[WHAT TO WORK ON]
Word for word, please restate the lines from the beginning of the data through the line in which "In silico complex, binder" appears.

[STUDY MATERIAL]

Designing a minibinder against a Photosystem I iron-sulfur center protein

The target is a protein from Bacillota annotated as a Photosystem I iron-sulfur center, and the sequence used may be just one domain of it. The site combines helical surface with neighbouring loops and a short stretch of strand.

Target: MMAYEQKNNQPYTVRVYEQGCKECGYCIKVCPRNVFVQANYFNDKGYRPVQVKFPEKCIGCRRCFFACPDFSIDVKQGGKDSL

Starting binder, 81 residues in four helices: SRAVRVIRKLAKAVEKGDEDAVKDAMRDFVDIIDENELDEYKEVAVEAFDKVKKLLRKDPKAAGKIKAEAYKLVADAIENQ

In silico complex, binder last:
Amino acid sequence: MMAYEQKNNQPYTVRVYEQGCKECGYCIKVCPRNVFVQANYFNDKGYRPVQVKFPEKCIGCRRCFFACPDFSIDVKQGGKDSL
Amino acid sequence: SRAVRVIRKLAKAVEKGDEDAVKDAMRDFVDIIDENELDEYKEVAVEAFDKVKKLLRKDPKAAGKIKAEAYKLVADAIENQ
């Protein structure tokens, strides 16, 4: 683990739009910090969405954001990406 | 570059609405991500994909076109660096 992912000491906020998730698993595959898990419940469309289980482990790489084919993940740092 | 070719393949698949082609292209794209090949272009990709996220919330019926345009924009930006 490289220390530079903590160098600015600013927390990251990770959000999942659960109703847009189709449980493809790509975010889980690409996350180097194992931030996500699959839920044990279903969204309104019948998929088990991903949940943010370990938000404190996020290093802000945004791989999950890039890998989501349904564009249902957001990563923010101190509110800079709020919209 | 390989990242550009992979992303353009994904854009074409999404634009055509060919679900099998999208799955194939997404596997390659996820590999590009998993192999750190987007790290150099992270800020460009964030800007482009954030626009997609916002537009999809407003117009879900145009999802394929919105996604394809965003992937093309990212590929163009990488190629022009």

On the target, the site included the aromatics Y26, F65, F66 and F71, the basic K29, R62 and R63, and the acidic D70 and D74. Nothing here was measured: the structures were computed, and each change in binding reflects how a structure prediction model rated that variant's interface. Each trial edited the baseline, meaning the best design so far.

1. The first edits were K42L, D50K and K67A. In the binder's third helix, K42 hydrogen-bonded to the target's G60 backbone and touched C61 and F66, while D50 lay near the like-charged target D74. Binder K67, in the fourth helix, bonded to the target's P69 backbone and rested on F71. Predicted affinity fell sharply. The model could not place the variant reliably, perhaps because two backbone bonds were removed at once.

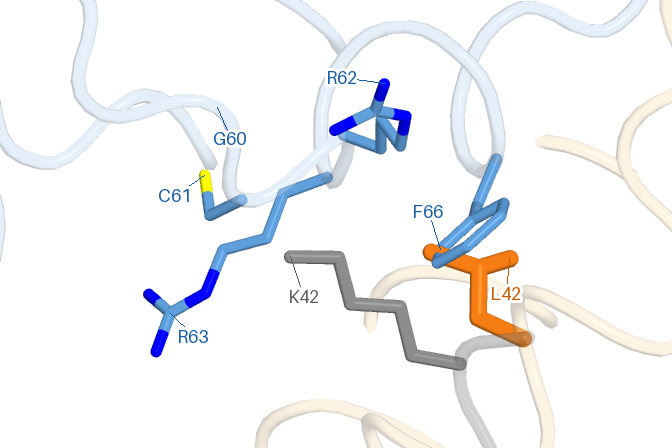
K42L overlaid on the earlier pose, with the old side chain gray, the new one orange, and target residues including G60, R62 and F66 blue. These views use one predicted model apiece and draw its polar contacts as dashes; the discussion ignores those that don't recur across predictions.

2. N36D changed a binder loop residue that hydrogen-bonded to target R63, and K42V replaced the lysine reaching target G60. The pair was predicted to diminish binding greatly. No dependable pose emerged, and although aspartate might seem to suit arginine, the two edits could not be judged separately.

[RESULT]
Designing a minibinder against a Photosystem I iron-sulfur center protein

The target is a protein from Bacillota annotated as a Photosystem I iron-sulfur center, and the sequence used may be just one domain of it. The site combines helical surface with neighbouring loops and a short stretch of strand.

Target: MMAYEQKNNQPYTVRVYEQGCKECGYCIKVCPRNVFVQANYFNDKGYRPVQVKFPEKCIGCRRCFFACPDFSIDVKQGGKDSL

Starting binder, 81 residues in four helices: SRAVRVIRKLAKAVEKGDEDAVKDAMRDFVDIIDENELDEYKEVAVEAFDKVKKLLRKDPKAAGKIKAEAYKLVADAIENQ

In silico complex, binder last:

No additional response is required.